(Items from a data source)
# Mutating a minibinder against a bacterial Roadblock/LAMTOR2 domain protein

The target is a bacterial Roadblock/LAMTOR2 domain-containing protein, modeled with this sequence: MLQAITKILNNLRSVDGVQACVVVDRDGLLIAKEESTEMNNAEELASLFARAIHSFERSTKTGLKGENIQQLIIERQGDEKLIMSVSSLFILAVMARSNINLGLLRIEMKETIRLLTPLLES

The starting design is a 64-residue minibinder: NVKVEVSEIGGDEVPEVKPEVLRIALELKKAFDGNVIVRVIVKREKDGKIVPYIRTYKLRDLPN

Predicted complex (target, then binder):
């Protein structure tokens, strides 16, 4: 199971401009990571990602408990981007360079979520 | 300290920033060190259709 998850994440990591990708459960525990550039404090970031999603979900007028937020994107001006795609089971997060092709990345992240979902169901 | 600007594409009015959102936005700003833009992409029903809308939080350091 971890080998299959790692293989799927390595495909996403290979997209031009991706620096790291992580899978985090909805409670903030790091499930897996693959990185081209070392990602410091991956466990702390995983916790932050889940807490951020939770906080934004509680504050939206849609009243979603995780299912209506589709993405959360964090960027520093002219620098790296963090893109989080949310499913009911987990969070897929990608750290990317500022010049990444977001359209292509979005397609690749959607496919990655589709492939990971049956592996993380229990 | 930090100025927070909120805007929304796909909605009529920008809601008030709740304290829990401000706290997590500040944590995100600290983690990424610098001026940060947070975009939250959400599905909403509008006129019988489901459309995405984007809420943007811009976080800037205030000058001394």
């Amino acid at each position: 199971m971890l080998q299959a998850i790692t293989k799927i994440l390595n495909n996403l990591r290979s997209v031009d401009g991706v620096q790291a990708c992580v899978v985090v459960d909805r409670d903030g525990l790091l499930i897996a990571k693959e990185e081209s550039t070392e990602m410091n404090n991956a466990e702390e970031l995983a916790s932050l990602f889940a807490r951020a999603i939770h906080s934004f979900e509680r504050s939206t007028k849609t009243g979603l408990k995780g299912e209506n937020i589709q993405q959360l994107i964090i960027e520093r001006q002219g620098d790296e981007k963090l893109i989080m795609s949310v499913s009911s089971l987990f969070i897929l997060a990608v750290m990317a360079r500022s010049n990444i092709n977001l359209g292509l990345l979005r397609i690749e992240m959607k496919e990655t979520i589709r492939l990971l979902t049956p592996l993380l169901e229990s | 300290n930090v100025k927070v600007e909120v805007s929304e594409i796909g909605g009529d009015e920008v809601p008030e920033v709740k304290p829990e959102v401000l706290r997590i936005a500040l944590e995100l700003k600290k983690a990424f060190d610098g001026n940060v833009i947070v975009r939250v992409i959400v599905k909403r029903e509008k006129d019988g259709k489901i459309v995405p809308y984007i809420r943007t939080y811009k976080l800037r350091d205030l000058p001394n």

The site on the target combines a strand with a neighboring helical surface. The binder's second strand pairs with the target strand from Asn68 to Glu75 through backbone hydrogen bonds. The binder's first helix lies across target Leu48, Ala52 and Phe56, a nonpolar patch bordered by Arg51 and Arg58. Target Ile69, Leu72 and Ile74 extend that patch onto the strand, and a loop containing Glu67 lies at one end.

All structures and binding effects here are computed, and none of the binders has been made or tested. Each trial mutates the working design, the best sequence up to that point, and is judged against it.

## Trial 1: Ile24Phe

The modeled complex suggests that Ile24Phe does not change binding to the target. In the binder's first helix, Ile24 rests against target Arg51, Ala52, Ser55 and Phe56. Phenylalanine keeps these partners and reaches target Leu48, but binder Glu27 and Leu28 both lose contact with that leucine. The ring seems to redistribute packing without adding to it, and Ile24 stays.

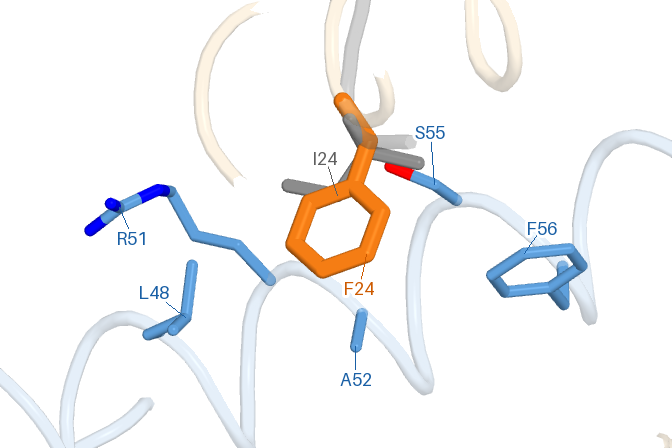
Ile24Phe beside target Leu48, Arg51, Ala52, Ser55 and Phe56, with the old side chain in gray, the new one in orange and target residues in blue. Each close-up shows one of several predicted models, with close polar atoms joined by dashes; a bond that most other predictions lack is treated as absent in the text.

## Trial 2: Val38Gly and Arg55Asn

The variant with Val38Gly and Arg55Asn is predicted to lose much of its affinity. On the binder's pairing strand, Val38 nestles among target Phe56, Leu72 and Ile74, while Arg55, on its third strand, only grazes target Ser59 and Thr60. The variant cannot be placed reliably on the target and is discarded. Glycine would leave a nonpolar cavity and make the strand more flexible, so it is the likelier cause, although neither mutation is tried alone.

### Work required
Would you restate the records above word for word and exclude the pictures?

### Final answer
# Mutating a minibinder against a bacterial Roadblock/LAMTOR2 domain protein

The target is a bacterial Roadblock/LAMTOR2 domain-containing protein, modeled with this sequence: MLQAITKILNNLRSVDGVQACVVVDRDGLLIAKEESTEMNNAEELASLFARAIHSFERSTKTGLKGENIQQLIIERQGDEKLIMSVSSLFILAVMARSNINLGLLRIEMKETIRLLTPLLES

The starting design is a 64-residue minibinder: NVKVEVSEIGGDEVPEVKPEVLRIALELKKAFDGNVIVRVIVKREKDGKIVPYIRTYKLRDLPN

Predicted complex (target, then binder):
């Protein structure tokens, strides 16, 4: 199971401009990571990602408990981007360079979520 | 300290920033060190259709 998850994440990591990708459960525990550039404090970031999603979900007028937020994107001006795609089971997060092709990345992240979902169901 | 600007594409009015959102936005700003833009992409029903809308939080350091 971890080998299959790692293989799927390595495909996403290979997209031009991706620096790291992580899978985090909805409670903030790091499930897996693959990185081209070392990602410091991956466990702390995983916790932050889940807490951020939770906080934004509680504050939206849609009243979603995780299912209506589709993405959360964090960027520093002219620098790296963090893109989080949310499913009911987990969070897929990608750290990317500022010049990444977001359209292509979005397609690749959607496919990655589709492939990971049956592996993380229990 | 930090100025927070909120805007929304796909909605009529920008809601008030709740304290829990401000706290997590500040944590995100600290983690990424610098001026940060947070975009939250959400599905909403509008006129019988489901459309995405984007809420943007811009976080800037205030000058001394």
């Amino acid at each position: 199971m971890l080998q299959a998850i790692t293989k799927i994440l390595n495909n996403l990591r290979s997209v031009d401009g991706v620096q790291a990708c992580v899978v985090v459960d909805r409670d903030g525990l790091l499930i897996a990571k693959e990185e081209s550039t070392e990602m410091n404090n991956a466990e702390e970031l995983a916790s932050l990602f889940a807490r951020a999603i939770h906080s934004f979900e509680r504050s939206t007028k849609t009243g979603l408990k995780g299912e209506n937020i589709q993405q959360l994107i964090i960027e520093r001006q002219g620098d790296e981007k963090l893109i989080m795609s949310v499913s009911s089971l987990f969070i897929l997060a990608v750290m990317a360079r500022s010049n990444i092709n977001l359209g292509l990345l979005r397609i690749e992240m959607k496919e990655t979520i589709r492939l990971l979902t049956p592996l993380l169901e229990s | 300290n930090v100025k927070v600007e909120v805007s929304e594409i796909g909605g009529d009015e920008v809601p008030e920033v709740k304290p829990e959102v401000l706290r997590i936005a500040l944590e995100l700003k600290k983690a990424f060190d610098g001026n940060v833009i947070v975009r939250v992409i959400v599905k909403r029903e509008k006129d019988g259709k489901i459309v995405p809308y984007i809420r943007t939080y811009k976080l800037r350091d205030l000058p001394n």

The site on the target combines a strand with a neighboring helical surface. The binder's second strand pairs with the target strand from Asn68 to Glu75 through backbone hydrogen bonds. The binder's first helix lies across target Leu48, Ala52 and Phe56, a nonpolar patch bordered by Arg51 and Arg58. Target Ile69, Leu72 and Ile74 extend that patch onto the strand, and a loop containing Glu67 lies at one end.

All structures and binding effects here are computed, and none of the binders has been made or tested. Each trial mutates the working design, the best sequence up to that point, and is judged against it.

## Trial 1: Ile24Phe

The modeled complex suggests that Ile24Phe does not change binding to the target. In the binder's first helix, Ile24 rests against target Arg51, Ala52, Ser55 and Phe56. Phenylalanine keeps these partners and reaches target Leu48, but binder Glu27 and Leu28 both lose contact with that leucine. The ring seems to redistribute packing without adding to it, and Ile24 stays.

Ile24Phe beside target Leu48, Arg51, Ala52, Ser55 and Phe56, with the old side chain in gray, the new one in orange and target residues in blue. Each close-up shows one of several predicted models, with close polar atoms joined by dashes; a bond that most other predictions lack is treated as absent in the text.

## Trial 2: Val38Gly and Arg55Asn

The variant with Val38Gly and Arg55Asn is predicted to lose much of its affinity. On the binder's pairing strand, Val38 nestles among target Phe56, Leu72 and Ile74, while Arg55, on its third strand, only grazes target Ser59 and Thr60. The variant cannot be placed reliably on the target and is discarded. Glycine would leave a nonpolar cavity and make the strand more flexible, so it is the likelier cause, although neither mutation is tried alone.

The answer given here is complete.